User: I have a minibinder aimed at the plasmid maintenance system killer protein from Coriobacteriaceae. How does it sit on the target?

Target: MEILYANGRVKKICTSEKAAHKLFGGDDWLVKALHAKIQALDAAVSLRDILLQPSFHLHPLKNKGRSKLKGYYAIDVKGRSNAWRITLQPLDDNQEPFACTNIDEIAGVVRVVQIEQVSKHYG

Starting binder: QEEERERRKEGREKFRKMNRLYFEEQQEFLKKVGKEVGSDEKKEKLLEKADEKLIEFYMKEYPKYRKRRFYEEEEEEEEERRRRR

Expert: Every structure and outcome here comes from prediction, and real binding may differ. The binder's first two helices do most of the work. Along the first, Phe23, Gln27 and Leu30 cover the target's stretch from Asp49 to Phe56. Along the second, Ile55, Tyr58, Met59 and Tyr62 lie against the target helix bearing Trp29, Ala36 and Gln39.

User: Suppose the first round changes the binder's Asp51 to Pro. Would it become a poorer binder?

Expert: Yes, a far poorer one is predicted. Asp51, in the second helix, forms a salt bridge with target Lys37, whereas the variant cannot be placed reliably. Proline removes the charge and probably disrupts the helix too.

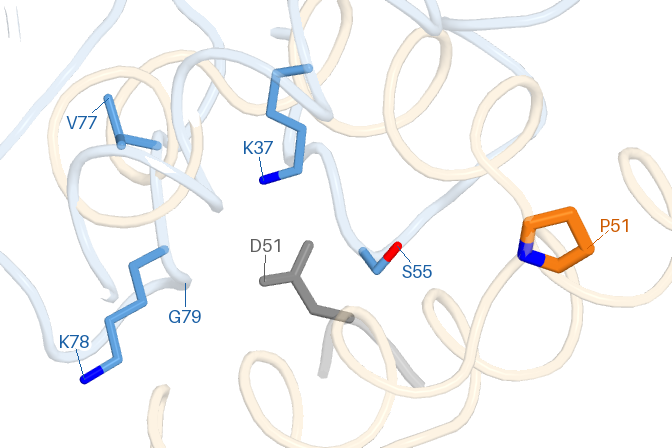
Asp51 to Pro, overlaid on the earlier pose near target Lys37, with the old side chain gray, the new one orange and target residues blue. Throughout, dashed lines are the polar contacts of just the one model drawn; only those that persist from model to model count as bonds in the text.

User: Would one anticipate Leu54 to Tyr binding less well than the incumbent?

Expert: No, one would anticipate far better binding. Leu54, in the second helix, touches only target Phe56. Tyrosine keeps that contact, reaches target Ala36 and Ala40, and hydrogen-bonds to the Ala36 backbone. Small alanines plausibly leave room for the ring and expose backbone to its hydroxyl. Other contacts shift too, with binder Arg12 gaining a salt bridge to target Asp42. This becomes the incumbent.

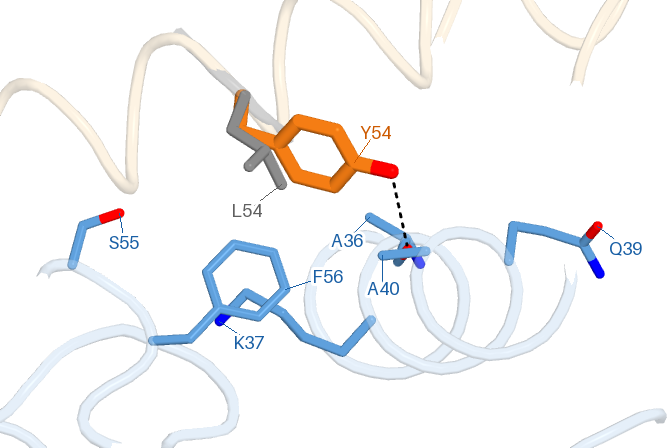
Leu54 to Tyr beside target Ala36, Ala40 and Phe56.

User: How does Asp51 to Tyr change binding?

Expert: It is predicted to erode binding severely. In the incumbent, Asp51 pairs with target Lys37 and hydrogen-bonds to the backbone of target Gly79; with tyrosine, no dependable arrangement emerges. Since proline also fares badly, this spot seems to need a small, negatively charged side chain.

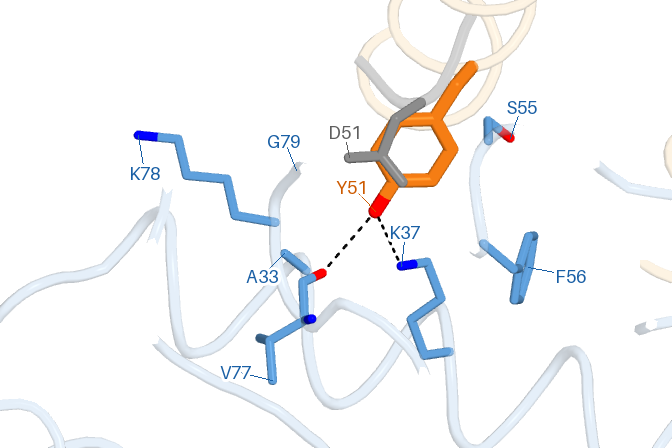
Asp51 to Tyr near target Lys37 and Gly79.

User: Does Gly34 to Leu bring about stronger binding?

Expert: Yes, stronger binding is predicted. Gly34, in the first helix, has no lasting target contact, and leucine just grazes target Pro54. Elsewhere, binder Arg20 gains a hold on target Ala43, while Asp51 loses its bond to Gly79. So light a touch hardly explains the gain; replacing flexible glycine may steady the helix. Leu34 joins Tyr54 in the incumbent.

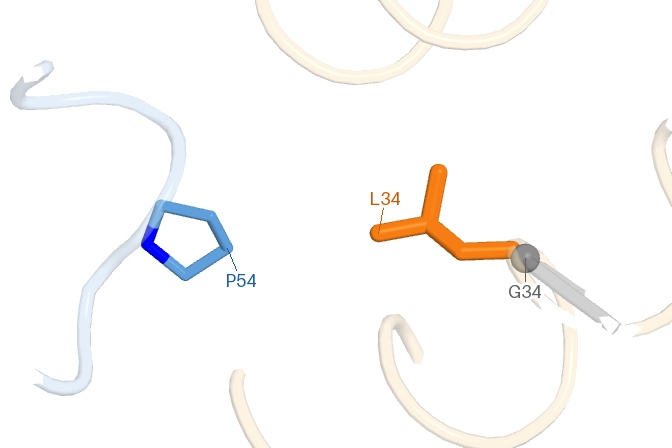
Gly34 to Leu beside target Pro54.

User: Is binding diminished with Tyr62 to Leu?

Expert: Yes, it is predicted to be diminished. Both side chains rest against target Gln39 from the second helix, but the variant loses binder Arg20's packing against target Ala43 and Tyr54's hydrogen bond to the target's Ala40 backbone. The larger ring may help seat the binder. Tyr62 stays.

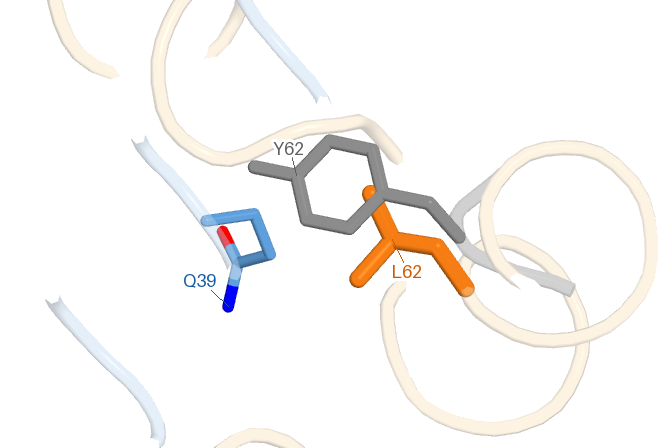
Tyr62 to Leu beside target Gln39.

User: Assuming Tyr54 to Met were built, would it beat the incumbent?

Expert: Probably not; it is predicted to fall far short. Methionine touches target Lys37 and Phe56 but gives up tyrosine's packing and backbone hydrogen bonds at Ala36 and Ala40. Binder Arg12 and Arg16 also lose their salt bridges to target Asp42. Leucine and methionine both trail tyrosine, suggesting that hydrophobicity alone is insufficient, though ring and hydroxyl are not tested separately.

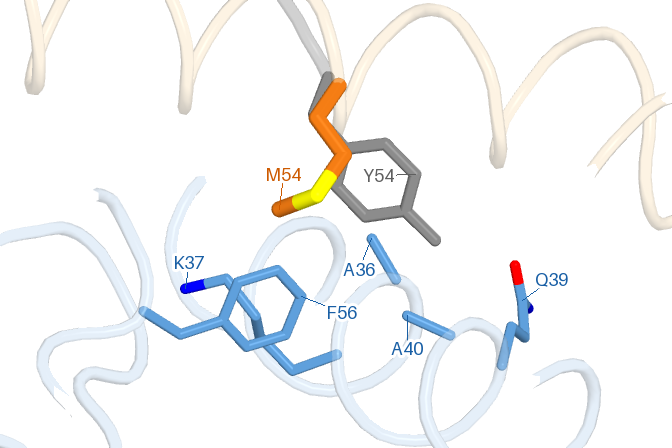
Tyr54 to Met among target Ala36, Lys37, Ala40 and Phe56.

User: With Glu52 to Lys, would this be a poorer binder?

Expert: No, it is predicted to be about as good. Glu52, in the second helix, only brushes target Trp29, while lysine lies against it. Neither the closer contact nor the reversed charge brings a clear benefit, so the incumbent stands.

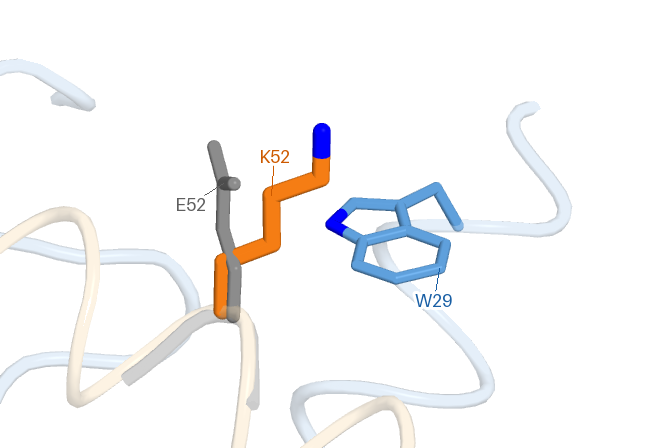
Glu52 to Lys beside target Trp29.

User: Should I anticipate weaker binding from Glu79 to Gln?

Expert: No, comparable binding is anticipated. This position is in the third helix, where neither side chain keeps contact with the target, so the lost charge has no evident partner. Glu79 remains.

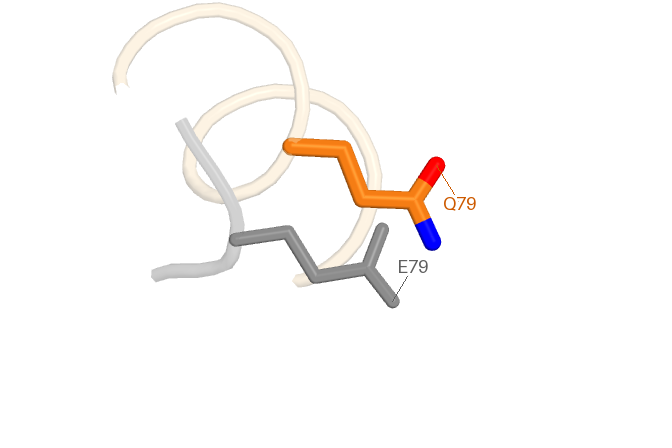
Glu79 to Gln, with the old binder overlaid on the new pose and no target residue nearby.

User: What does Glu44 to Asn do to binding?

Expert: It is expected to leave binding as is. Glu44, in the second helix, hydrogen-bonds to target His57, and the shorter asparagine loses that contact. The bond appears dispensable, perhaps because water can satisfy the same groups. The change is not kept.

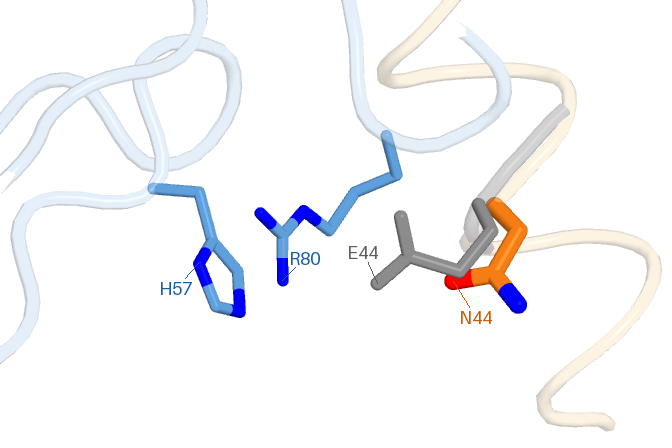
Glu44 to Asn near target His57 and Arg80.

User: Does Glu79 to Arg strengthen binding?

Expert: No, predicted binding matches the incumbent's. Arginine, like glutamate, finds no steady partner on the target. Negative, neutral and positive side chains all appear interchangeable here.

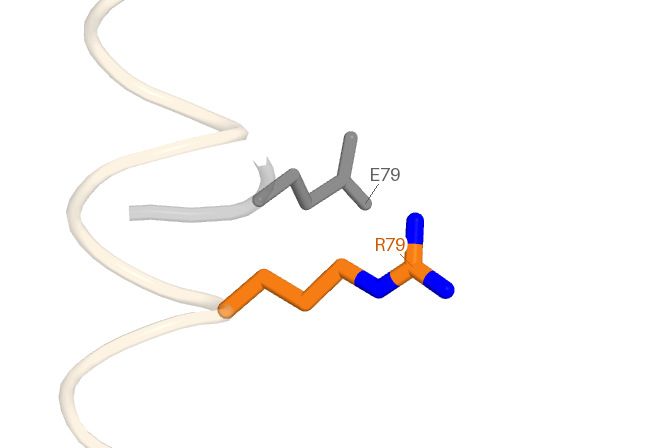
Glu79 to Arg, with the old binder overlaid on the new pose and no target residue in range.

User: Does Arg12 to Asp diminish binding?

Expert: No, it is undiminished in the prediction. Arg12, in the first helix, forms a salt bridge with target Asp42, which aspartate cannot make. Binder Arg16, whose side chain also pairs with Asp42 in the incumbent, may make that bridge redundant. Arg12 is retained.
--
◆ **Task directions**
Please filter the listing down to lines that include the word "beside".

◆ **Response to this exercise**
Leu54 to Tyr beside target Ala36, Ala40 and Phe56.
Gly34 to Leu beside target Pro54.
Tyr62 to Leu beside target Gln39.
Glu52 to Lys beside target Trp29.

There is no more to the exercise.